* EXERCISE AIM *
Check each line below for "Repeated" and give the count of those that have it, nothing else.
Segment Open
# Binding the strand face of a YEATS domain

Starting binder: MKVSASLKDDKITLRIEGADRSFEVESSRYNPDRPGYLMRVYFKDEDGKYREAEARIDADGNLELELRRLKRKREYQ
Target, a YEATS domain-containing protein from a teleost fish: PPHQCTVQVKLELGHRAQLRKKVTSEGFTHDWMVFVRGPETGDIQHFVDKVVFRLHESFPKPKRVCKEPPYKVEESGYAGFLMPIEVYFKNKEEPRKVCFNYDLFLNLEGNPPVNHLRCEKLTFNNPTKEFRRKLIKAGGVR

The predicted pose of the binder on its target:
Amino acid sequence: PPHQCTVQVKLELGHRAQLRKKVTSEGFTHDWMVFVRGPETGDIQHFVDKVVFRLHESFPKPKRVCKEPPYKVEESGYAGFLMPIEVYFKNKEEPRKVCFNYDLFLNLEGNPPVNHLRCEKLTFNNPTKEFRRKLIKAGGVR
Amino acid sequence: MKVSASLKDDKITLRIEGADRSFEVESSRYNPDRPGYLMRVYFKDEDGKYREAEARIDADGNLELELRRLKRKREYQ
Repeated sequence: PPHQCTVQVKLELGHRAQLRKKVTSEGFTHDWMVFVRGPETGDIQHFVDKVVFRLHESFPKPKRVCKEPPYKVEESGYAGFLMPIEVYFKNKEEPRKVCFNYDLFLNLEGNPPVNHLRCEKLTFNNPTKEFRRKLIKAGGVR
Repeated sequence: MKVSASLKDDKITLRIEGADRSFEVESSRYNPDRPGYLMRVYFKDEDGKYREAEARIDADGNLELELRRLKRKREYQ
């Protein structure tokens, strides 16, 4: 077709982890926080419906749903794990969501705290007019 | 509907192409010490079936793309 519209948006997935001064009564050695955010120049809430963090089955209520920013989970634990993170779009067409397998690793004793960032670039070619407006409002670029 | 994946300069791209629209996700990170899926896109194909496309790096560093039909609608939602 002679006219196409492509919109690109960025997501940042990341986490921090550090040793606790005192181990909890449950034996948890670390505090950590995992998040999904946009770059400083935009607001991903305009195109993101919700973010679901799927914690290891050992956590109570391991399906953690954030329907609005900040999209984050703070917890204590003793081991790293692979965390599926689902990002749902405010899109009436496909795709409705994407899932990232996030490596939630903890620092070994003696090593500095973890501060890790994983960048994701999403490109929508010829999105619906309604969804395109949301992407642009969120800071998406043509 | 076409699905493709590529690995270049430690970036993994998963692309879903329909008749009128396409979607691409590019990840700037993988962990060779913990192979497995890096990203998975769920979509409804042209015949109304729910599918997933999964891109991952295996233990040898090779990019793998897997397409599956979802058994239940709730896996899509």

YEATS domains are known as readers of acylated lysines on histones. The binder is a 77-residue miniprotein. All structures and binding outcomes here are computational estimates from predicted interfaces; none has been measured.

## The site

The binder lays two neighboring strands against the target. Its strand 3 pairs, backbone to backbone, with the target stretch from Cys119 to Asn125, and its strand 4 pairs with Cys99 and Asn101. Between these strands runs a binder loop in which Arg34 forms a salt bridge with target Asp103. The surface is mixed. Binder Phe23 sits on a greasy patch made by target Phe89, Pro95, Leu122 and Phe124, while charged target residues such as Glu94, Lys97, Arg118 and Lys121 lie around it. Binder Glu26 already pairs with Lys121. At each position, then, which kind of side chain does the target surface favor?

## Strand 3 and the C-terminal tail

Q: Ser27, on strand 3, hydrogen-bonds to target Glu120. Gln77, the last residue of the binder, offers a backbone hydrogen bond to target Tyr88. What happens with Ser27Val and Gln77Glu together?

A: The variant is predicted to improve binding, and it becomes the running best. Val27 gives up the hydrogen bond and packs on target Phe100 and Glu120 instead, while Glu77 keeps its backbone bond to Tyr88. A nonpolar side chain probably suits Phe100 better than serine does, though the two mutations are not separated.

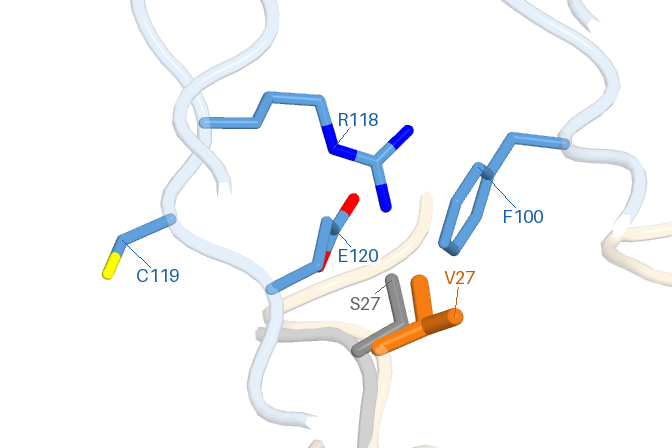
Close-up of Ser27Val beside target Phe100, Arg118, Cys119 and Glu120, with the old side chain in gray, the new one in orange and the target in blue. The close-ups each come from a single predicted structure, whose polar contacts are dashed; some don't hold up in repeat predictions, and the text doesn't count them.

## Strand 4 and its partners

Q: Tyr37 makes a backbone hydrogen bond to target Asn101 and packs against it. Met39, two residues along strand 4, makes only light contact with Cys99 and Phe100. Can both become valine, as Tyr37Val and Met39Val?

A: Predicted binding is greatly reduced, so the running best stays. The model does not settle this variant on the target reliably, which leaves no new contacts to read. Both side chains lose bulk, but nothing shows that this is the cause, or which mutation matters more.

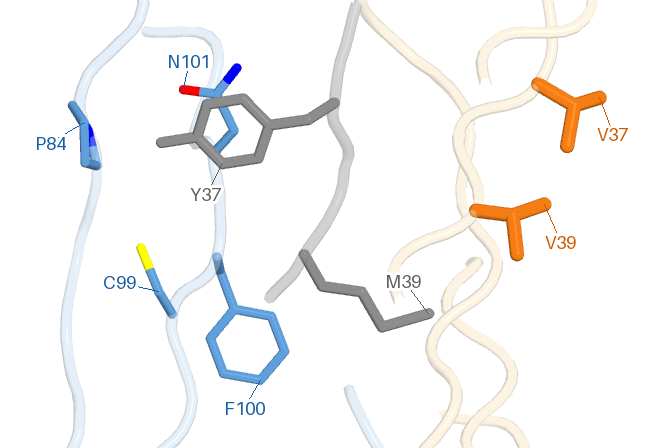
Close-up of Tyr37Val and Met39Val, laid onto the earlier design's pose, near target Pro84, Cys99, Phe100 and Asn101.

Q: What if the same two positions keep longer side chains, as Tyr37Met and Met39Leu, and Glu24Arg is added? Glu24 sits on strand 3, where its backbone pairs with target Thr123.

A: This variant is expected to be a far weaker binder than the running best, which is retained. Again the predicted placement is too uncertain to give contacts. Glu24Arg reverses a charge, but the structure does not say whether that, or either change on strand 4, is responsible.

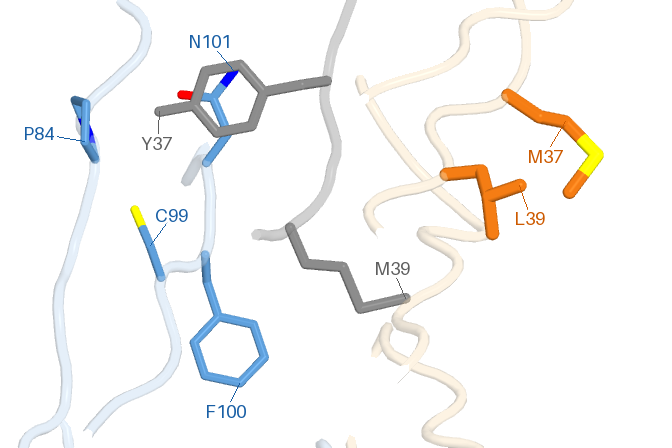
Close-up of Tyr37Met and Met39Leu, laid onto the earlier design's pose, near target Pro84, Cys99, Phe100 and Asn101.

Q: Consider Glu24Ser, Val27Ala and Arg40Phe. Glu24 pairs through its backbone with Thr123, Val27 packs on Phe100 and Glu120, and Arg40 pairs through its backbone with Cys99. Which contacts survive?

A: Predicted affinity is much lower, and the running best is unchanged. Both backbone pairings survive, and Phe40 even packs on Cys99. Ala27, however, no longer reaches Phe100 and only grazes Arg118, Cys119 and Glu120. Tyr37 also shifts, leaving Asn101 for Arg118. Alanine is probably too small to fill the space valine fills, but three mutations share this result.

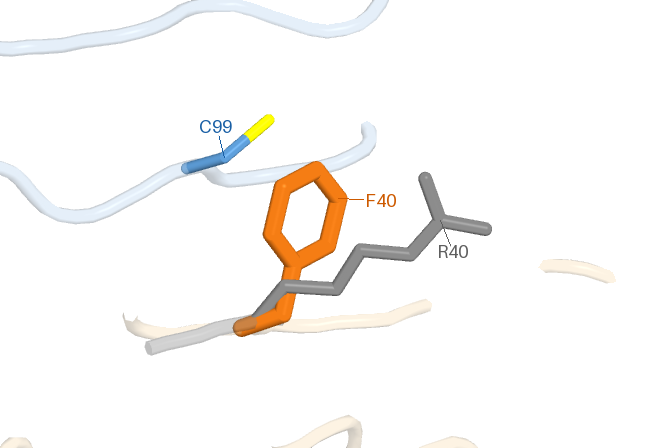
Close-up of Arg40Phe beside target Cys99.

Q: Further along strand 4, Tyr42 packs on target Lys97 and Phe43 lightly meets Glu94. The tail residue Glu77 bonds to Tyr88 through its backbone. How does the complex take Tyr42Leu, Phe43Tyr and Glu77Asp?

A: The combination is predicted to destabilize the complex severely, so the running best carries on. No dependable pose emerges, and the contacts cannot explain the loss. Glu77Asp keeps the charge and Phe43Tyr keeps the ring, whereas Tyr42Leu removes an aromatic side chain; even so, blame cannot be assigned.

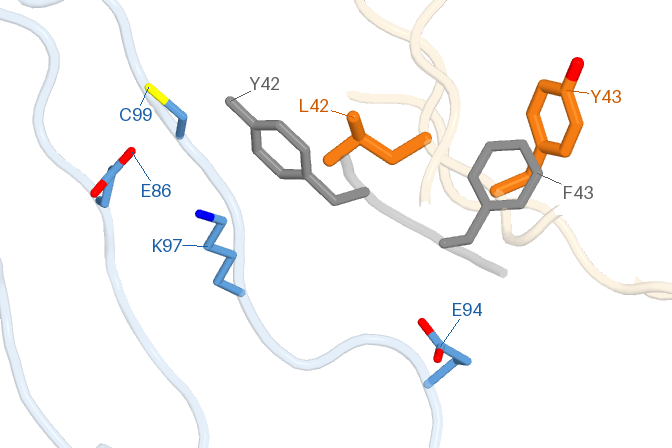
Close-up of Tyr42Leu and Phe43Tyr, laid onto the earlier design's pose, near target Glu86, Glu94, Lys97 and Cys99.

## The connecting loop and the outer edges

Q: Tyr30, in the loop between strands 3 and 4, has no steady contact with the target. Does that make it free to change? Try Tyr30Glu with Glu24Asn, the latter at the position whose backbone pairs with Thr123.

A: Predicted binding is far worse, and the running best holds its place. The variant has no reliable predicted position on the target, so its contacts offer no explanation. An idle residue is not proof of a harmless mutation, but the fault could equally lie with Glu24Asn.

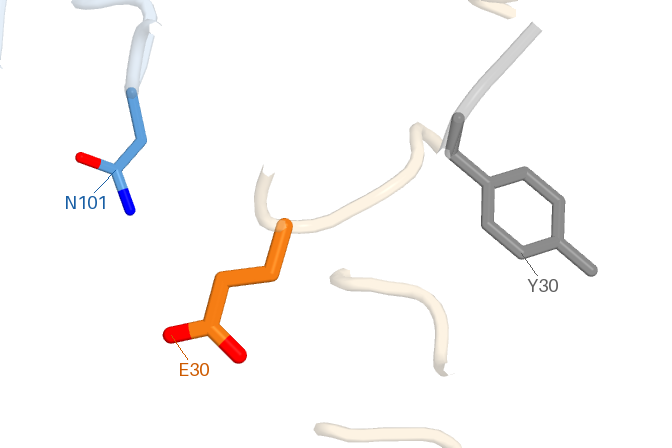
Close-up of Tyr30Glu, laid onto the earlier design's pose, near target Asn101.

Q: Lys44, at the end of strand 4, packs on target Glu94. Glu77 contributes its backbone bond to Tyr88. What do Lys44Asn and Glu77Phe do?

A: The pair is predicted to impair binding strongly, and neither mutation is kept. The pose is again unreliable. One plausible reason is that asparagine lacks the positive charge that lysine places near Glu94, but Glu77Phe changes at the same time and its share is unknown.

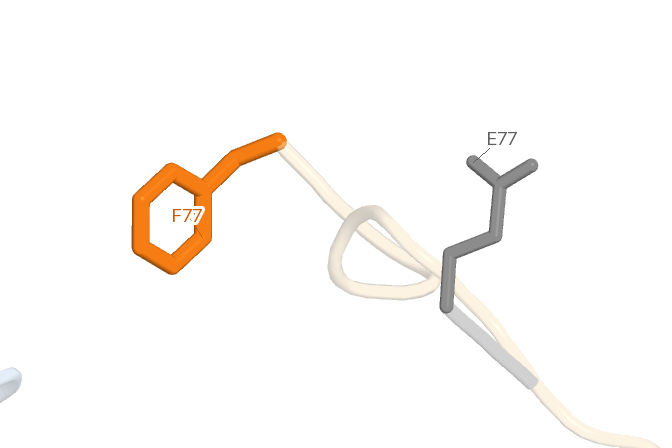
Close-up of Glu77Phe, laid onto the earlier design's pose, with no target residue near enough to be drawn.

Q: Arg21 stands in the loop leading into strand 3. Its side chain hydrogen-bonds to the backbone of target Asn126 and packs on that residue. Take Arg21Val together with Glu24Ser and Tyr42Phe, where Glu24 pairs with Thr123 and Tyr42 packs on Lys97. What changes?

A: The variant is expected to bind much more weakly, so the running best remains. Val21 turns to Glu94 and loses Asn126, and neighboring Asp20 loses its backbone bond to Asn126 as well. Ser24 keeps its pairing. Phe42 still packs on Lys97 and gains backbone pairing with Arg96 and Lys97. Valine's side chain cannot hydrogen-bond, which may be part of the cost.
Segment Closed
* ANSWER TO THE EXERCISE *
2